Work instruction
Only the lines in the entries below from the line with "## Candidate 9: Leu103Trp and Gln110Ser" to the line with "## Candidate 10: Asp34Ser and Gly108Asp", both included, belong in the answer, transcribed exactly and without pictures.

Data for review
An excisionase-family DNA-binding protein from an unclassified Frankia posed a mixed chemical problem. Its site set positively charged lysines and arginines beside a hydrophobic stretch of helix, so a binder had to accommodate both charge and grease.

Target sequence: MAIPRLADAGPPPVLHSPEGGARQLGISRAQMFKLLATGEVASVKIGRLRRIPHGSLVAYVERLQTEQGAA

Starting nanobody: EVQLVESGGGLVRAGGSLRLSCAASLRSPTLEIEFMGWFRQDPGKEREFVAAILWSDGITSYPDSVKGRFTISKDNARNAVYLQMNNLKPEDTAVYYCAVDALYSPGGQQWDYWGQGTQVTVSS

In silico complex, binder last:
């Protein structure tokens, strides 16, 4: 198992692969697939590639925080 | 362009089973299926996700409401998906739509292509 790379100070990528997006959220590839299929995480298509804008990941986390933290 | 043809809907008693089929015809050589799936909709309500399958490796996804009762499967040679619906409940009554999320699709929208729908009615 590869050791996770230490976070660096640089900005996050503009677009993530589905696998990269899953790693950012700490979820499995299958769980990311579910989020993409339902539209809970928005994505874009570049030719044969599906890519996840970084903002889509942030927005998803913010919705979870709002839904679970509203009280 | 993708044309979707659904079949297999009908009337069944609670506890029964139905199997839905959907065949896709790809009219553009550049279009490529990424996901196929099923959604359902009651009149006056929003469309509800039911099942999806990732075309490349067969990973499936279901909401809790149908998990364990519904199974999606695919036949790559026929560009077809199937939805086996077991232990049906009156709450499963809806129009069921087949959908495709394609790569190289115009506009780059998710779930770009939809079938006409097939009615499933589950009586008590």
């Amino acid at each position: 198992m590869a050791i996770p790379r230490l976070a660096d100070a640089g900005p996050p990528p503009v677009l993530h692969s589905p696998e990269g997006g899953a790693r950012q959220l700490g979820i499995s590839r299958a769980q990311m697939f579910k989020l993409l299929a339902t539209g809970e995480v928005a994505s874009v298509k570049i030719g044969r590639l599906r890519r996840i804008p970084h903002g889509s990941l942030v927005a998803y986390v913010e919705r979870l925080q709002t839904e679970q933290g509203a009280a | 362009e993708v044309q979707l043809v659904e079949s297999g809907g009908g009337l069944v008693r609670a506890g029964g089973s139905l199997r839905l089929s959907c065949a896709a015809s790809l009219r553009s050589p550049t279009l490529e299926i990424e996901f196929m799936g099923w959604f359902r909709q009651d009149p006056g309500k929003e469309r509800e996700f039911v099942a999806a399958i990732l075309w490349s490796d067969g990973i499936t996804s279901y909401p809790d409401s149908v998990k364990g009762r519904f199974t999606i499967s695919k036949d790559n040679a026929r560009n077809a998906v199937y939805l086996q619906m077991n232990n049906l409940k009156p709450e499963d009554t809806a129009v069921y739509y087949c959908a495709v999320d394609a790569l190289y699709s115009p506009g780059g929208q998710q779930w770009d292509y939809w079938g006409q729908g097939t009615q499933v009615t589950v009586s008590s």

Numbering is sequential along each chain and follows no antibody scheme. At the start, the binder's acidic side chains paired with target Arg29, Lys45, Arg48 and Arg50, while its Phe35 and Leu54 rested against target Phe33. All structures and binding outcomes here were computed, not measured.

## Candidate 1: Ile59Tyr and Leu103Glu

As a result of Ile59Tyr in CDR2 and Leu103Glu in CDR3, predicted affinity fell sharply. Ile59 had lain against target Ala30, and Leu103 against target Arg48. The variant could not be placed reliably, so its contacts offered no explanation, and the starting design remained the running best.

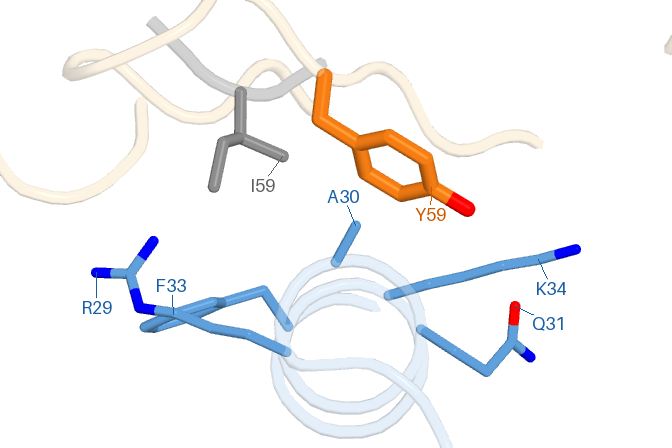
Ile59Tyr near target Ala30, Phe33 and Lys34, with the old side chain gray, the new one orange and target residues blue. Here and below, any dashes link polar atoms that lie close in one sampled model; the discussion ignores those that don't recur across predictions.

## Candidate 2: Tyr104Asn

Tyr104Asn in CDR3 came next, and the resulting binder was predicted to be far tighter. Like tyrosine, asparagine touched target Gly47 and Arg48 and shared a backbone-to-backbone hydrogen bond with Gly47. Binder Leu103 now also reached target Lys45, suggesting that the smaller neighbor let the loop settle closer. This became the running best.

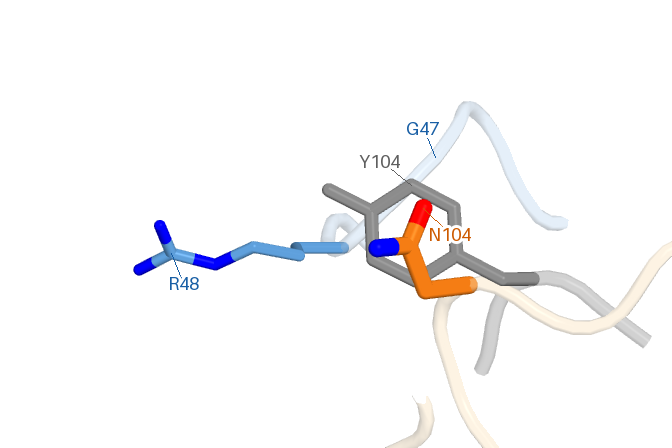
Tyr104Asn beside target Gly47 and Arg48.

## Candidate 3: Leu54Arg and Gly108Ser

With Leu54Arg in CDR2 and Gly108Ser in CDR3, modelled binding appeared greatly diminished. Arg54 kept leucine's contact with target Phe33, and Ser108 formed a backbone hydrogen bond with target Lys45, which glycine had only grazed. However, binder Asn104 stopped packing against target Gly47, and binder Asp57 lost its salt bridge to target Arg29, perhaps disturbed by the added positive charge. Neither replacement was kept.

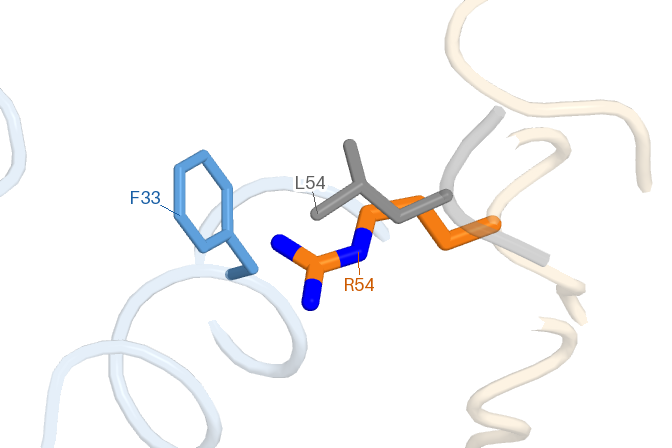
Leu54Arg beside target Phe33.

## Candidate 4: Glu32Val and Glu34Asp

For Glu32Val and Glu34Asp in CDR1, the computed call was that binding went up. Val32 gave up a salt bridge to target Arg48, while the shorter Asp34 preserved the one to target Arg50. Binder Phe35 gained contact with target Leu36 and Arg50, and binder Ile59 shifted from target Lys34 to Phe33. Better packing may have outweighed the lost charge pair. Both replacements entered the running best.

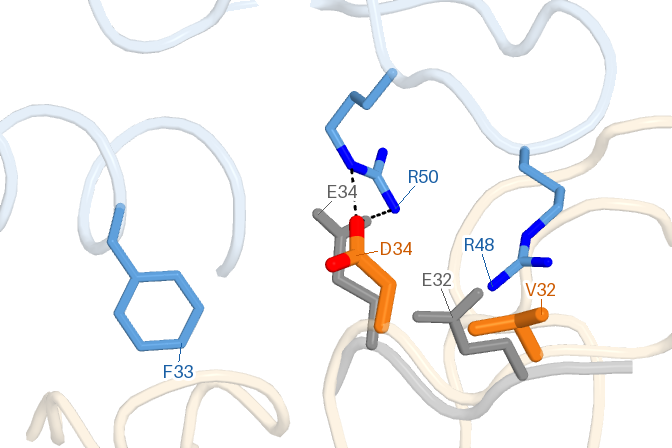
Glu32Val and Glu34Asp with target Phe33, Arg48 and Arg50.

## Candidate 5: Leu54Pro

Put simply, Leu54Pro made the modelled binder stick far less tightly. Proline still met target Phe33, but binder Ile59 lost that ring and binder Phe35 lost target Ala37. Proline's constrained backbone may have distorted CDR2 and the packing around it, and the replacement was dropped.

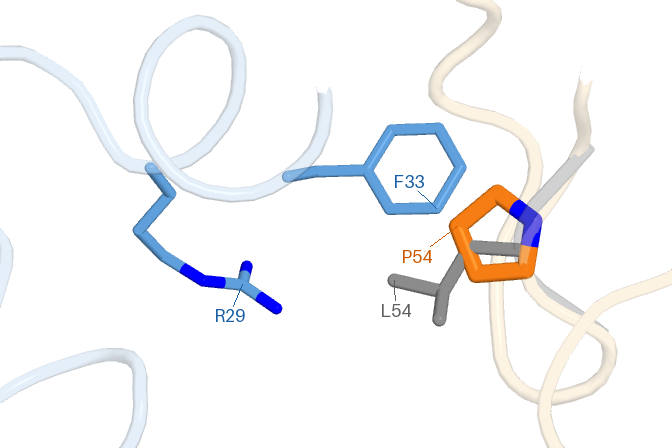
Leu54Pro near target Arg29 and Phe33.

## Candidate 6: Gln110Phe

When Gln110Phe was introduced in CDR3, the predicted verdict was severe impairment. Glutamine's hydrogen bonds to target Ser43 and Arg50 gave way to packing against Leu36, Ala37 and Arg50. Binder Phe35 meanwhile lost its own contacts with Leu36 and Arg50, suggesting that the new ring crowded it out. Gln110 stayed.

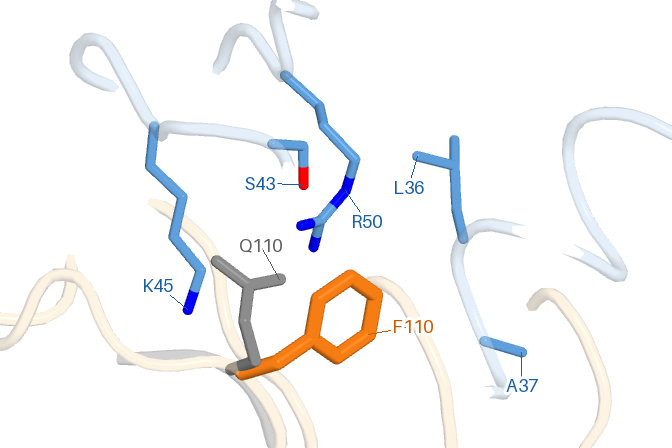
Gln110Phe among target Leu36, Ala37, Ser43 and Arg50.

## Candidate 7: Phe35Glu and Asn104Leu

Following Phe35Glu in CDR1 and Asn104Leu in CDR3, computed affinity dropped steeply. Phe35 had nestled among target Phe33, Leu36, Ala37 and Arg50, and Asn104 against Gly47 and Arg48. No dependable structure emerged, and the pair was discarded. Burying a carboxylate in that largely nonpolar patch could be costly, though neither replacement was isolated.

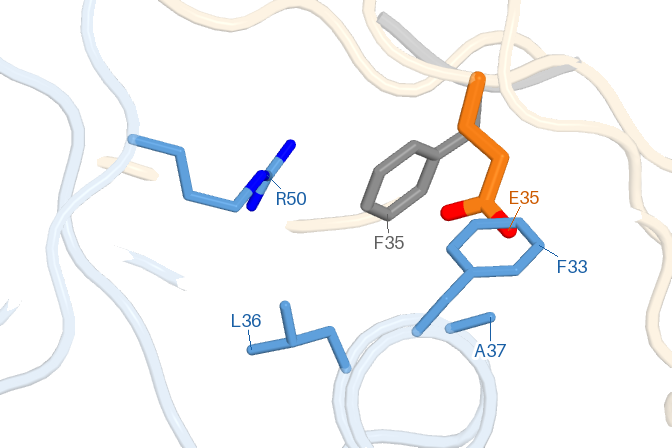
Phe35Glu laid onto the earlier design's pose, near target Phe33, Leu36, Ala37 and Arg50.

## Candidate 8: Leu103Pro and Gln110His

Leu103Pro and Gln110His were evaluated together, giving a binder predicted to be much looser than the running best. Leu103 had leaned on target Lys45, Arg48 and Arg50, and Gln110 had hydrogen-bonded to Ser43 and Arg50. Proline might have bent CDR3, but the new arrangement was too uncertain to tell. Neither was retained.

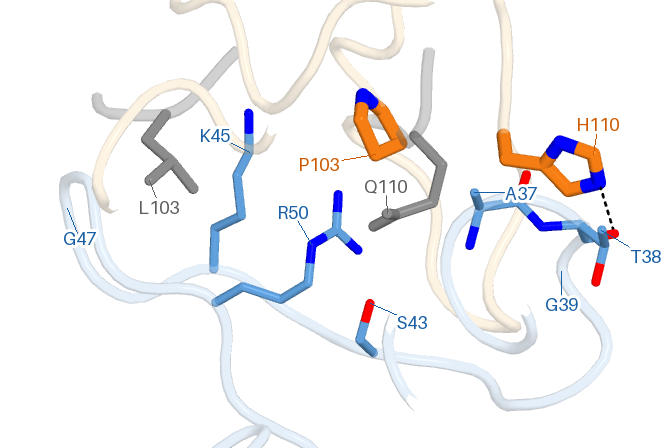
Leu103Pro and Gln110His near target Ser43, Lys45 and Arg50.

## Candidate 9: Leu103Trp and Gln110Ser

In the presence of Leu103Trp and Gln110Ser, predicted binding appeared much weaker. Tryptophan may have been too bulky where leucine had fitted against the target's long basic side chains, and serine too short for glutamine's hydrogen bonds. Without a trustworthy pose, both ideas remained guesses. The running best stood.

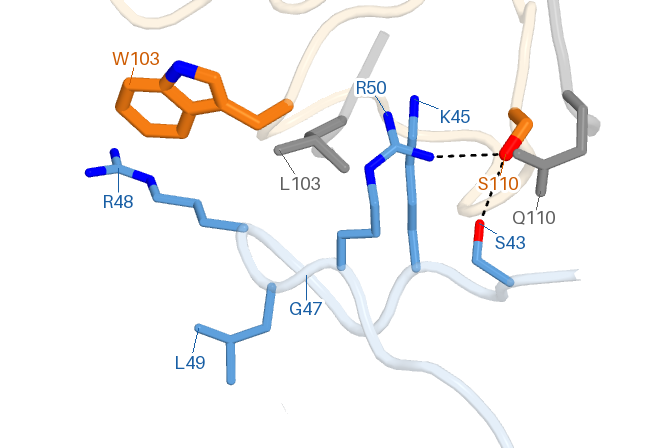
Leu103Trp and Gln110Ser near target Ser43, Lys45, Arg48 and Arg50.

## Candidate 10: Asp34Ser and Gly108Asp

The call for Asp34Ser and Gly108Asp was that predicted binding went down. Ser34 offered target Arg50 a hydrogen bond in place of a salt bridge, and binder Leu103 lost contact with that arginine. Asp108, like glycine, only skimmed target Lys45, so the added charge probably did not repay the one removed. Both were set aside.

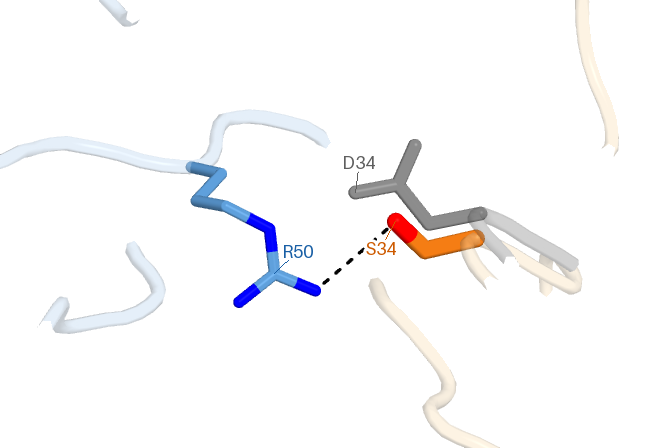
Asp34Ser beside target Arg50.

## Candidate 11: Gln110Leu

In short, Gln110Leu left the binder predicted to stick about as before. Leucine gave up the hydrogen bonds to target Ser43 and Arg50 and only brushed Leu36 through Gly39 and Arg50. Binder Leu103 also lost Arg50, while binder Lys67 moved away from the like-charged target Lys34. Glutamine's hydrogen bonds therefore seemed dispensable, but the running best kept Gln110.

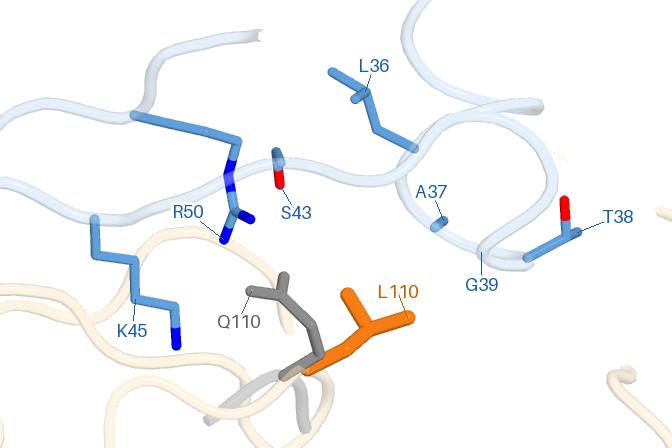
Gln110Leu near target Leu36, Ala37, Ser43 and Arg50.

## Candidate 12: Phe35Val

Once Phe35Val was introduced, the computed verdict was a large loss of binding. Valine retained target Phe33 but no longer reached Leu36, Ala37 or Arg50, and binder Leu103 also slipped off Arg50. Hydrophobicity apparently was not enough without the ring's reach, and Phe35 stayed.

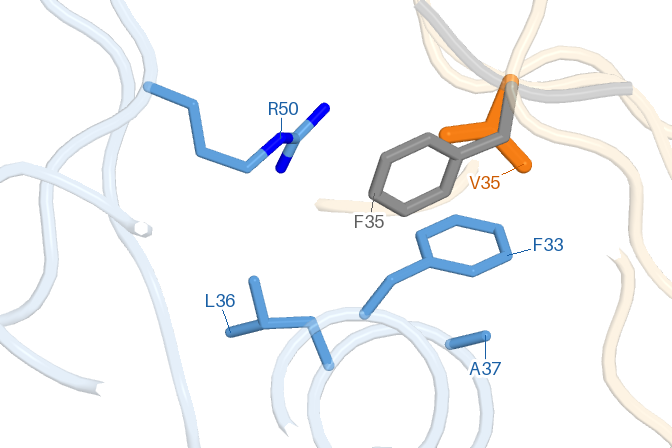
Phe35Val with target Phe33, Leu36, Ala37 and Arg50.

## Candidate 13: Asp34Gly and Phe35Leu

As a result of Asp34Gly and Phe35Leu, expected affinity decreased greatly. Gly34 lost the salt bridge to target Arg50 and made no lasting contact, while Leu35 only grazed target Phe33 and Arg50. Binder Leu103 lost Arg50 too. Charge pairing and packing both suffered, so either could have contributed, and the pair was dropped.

Solved problem
## Candidate 9: Leu103Trp and Gln110Ser

In the presence of Leu103Trp and Gln110Ser, predicted binding appeared much weaker. Tryptophan may have been too bulky where leucine had fitted against the target's long basic side chains, and serine too short for glutamine's hydrogen bonds. Without a trustworthy pose, both ideas remained guesses. The running best stood.

Leu103Trp and Gln110Ser near target Ser43, Lys45, Arg48 and Arg50.

## Candidate 10: Asp34Ser and Gly108Asp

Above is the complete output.